### About this task
Entries follow. Give back exactly the lines starting at the one containing "All structures and" and ending at the one containing "HC M50 in CDR-H2", and no other lines.

### Stored entries
━━━━━━

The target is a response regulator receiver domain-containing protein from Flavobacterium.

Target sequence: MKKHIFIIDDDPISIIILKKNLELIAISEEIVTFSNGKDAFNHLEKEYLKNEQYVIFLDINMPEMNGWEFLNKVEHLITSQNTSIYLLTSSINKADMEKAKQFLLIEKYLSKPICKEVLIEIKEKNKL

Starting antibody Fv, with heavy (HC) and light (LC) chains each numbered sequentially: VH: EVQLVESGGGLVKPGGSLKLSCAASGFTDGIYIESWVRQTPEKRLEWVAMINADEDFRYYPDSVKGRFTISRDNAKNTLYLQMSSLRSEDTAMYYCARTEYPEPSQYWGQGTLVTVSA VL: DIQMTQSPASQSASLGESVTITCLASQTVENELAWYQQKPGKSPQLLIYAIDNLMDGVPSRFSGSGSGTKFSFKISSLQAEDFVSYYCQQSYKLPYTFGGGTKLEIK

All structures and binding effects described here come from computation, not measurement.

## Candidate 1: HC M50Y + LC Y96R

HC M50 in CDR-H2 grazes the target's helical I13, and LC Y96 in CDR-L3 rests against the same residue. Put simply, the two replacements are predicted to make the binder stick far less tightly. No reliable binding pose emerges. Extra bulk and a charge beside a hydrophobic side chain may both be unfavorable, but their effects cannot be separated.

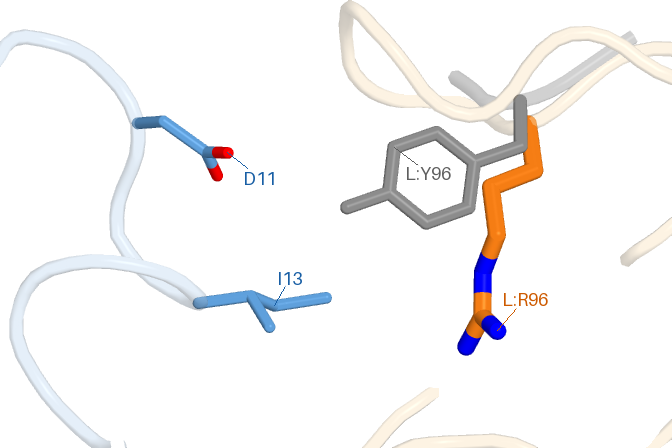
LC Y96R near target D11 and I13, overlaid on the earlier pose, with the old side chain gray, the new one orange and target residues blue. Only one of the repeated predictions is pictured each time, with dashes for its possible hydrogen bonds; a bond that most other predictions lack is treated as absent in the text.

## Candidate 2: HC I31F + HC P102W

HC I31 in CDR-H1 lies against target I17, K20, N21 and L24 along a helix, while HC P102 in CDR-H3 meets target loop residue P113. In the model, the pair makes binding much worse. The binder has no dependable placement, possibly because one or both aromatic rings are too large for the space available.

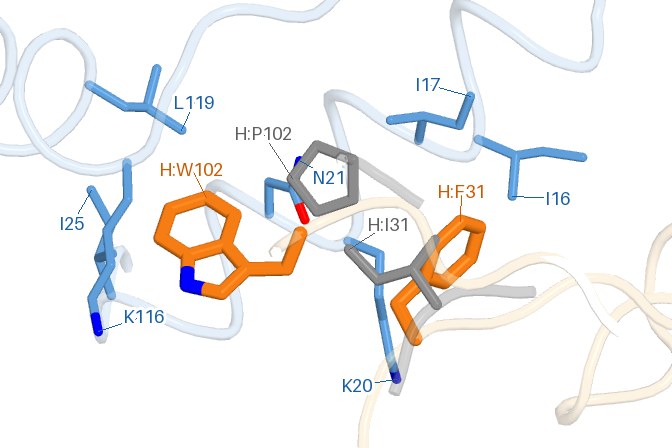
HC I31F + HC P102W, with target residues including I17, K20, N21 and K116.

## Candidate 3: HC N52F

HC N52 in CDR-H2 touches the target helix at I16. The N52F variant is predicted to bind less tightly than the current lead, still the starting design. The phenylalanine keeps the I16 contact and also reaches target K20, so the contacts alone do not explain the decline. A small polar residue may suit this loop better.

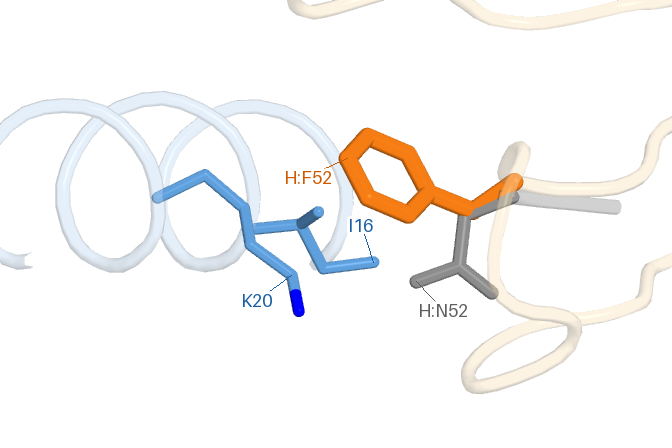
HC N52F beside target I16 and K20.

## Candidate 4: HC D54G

━━━━━━

### Solution to this problem
All structures and binding effects described here come from computation, not measurement.

## Candidate 1: HC M50Y + LC Y96R

HC M50 in CDR-H2 grazes the target's helical I13, and LC Y96 in CDR-L3 rests against the same residue. Put simply, the two replacements are predicted to make the binder stick far less tightly. No reliable binding pose emerges. Extra bulk and a charge beside a hydrophobic side chain may both be unfavorable, but their effects cannot be separated.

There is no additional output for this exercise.